Nacht ohne Dach

Meine Bilder (Foto: Monika DiBenedetto)
Wir freuen uns sehr, dass wir mit den JuKi’s vom 14. – 15. Mai 2022 in Kartonhäusern auf dem Dorfplatz in Bassersdorf übernachten.
Wie es dazu kommt? Das Projekt ist von Tearfund und heisst „Nacht ohne Dach – ein Programm, das dir den Schlaf raubt“. Die Spenden sind für die Begleitung von Familien im Slum Huaycan in Peru.

Natürlich lässt sich das Gefühl nur erahnen, wie es sich für die Menschen anfühlt, welche immer so leben müssen. Dennoch möchten wir diese Erfahrung mit den Jugendlichen für eine Nacht nachahmen und sie zusätzlich auf das Thema „Gerechtigkeit und Armut“ aufmerksam machen.

Die Jugendlichen suchen im Vorfeld Sponsoren für Ihre Übernachtung im Kartonhaus.

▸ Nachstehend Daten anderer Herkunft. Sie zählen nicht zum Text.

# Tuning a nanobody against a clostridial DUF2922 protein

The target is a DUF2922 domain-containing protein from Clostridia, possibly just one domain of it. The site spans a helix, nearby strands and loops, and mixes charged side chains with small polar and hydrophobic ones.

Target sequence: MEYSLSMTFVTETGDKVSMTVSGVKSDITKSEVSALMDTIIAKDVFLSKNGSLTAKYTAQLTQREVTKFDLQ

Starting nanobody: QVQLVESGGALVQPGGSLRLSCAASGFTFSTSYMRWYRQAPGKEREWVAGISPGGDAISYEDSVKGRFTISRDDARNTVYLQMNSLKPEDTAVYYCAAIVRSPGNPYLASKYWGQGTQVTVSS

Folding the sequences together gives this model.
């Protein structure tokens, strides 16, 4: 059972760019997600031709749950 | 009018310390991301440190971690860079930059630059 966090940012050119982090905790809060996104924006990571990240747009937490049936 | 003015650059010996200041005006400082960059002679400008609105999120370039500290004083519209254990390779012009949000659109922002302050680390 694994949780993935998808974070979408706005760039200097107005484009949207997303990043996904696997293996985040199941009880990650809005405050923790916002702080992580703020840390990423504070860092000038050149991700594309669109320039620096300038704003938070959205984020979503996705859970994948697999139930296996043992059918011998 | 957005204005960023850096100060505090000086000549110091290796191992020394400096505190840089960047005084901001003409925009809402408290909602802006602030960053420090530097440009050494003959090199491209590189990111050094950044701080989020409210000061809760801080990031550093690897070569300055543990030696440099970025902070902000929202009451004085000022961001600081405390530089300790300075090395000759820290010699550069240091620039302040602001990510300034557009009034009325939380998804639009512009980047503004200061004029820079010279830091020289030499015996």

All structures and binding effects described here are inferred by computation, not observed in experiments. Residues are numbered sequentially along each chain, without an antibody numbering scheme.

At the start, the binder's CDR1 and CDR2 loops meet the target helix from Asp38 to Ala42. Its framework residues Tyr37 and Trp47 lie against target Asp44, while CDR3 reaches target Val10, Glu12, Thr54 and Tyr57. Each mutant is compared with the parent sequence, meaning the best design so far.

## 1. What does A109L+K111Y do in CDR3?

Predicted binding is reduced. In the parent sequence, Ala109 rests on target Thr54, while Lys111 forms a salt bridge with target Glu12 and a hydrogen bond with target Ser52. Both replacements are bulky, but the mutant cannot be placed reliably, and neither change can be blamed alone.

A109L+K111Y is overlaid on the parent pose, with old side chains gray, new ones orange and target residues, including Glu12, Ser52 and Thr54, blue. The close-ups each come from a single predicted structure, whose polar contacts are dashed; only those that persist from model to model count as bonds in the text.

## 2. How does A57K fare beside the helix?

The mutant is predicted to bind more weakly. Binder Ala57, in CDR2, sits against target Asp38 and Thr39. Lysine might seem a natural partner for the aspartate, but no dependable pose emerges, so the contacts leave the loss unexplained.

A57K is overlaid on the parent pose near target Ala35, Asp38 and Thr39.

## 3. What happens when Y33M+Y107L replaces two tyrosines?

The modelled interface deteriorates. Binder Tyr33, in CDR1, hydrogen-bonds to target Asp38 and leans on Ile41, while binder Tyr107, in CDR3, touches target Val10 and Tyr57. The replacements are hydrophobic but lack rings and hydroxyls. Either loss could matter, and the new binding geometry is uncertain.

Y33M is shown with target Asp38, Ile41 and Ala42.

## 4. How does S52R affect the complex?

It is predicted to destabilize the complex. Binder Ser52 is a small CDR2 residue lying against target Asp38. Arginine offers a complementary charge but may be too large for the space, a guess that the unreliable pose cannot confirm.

Dies kann mit Verzichterklärungen wie z. B. auf Süsses, Handy etc. noch verstärkt werden.

Ab 15 Uhr starten wir mit Verkauf alkoholfreien Cocktails, Kuchen und Snacks. Im Laufe des Abends beginnen wir mit dem Bau der Behausungen, in welchen die Jugendlichen dann schlafen werden.

Wir sind seit anfangs Januar eine fusionierte Kirchgemeinde und daher sind Jugendliche aus Brütten, Lindau, Bassersdorf und Nürensdorf mit dabei.

Es sind alle ganz herzlich eingeladen, uns am Samstag, 14. Mai 2022 auf dem Dorfplatz in Bassersdorf zu besuchen!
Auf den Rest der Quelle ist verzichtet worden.